A new regenerative therapy that the Food and Drug Administration (FDA) recently gave the OK to test in clinical trials could offer a lifeline to those who suffer from the effects of xerostomia, also known as dry mouth, as a result of radiation therapy. In an interview with CURE®, Dr. Randy Kimple, the trial’s lead investigator at the UW Carbone Cancer Center, spoke with us about how dry mouth impacts patients and what the goals of this trial are.
Dry mouth caused by radiation, or xerostomia, is a significant lifelong side effect for many of our head and neck cancer patients. Xerostomia affects dental health, it affects speech and swallowing; it affects sleep, the ability to work and communicate; and it affects just the overall wellbeing of patients.
And essentially, the only effective treatments we have today are to avoid radiation to the glands, which is a great goal, but frankly, is not possible in many of our patients. Because the head and neck is a pretty small area, and the cancers that we treat tend to be located in close proximity to the salivary glands.
Then, the best thing that I often tell my patients is carry a water bottle with you. Eat food that is moist, as opposed to breads or dried foods, or certain types of meat that really require a lot of saliva to chew and swallow. And those aren't great options for patients. That’s really, from a 21st century medicine standpoint, that's pretty basic.
And so, our hope is that we can use this approach, taking a patient's bone marrow, isolating these stromal cells, growing them up in the lab, and then injecting them into the salivary glands to sort of reinvigorate the gland.
The approval that we got from the FDA over the past month, is essentially to do that in a controlled environment, in a clinical trial that's really focused on (determining if) this a safe approach to take. Mesenchymal stromal therapy or cell therapy like this has been used in a number of different diseases, but our particular approach to it has not been used in humans yet. So, I want to be really cautious about saying we want to make sure it's safe first, and after we know, it's safe, then we want to see if it's effective.
And so, the approach that we're taking is a very common approach in cancer research, where, you know, the first study is a safety study, initially going one patient at a time, doing the treatment, following them for a month, making sure it's safe, then taking the next patient, and so on for the first five patients.

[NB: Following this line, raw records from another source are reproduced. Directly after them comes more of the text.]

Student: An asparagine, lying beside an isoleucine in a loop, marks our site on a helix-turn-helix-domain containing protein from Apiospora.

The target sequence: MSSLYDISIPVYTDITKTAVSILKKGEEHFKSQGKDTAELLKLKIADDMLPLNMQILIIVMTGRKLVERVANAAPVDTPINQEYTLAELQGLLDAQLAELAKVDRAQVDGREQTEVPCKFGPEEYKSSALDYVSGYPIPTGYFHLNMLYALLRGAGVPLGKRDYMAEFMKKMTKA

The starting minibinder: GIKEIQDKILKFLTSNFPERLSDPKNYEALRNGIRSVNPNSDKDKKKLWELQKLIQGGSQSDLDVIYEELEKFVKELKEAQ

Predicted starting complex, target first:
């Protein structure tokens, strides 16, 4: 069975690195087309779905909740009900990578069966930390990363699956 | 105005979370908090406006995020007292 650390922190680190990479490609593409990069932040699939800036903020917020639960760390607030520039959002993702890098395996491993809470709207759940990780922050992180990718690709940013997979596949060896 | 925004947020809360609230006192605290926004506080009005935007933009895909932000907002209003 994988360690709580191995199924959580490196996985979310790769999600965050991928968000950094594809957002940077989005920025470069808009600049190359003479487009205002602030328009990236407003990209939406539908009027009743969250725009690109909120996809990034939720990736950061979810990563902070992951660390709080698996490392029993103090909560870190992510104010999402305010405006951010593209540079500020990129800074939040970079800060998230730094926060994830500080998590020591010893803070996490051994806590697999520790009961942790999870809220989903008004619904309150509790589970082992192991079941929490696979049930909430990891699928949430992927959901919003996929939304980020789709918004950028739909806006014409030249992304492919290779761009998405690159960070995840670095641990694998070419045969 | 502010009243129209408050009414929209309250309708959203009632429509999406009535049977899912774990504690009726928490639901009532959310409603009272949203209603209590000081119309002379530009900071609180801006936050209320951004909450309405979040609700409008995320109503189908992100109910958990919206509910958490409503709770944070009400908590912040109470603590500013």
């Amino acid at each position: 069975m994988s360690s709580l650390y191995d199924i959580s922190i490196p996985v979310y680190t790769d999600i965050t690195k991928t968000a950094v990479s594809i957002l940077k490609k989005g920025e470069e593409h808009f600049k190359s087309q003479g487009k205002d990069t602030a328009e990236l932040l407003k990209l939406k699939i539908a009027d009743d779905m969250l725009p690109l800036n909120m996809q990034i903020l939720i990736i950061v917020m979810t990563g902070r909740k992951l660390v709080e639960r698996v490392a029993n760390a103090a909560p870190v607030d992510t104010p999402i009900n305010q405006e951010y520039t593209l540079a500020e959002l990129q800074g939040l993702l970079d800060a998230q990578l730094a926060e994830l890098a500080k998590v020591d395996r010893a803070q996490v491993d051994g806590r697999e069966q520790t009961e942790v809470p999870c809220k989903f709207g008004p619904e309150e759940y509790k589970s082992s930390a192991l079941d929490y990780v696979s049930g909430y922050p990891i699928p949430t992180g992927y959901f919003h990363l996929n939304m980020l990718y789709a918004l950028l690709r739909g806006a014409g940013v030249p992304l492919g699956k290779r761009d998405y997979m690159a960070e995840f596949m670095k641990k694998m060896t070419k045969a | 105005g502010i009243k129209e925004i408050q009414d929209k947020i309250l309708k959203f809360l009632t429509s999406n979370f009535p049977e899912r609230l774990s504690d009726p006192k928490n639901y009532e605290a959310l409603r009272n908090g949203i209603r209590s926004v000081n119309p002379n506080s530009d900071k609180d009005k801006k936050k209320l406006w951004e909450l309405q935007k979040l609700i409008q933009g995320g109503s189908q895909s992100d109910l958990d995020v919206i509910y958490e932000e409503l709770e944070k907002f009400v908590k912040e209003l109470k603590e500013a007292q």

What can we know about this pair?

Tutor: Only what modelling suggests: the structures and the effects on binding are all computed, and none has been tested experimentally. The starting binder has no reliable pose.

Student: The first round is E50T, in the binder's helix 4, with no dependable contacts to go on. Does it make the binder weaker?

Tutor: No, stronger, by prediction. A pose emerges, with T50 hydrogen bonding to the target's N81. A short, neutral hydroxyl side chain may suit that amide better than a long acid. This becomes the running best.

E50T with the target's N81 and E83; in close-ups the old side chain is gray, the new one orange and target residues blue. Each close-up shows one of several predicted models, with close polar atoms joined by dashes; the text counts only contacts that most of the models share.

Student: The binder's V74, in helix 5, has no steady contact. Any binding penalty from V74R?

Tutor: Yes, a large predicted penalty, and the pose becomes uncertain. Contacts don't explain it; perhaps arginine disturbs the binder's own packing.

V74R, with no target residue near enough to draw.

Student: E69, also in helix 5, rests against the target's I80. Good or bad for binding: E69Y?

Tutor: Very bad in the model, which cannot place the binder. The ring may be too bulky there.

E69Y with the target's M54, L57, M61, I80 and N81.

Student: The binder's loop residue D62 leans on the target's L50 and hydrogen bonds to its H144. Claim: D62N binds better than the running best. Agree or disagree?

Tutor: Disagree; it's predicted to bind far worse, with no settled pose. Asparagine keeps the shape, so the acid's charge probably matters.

And then if we get a good sense that it is safe, that there's not a lot of side effects, starting to expand what we do, increasing the amount of the cells that we give to patients, and ultimately starting to take a look at if this works. I wish that I could say that we're a year away from having a great treatment that works for a lot of patients. But the fact is that we're probably five years away from that. And that's just the pace of medical research.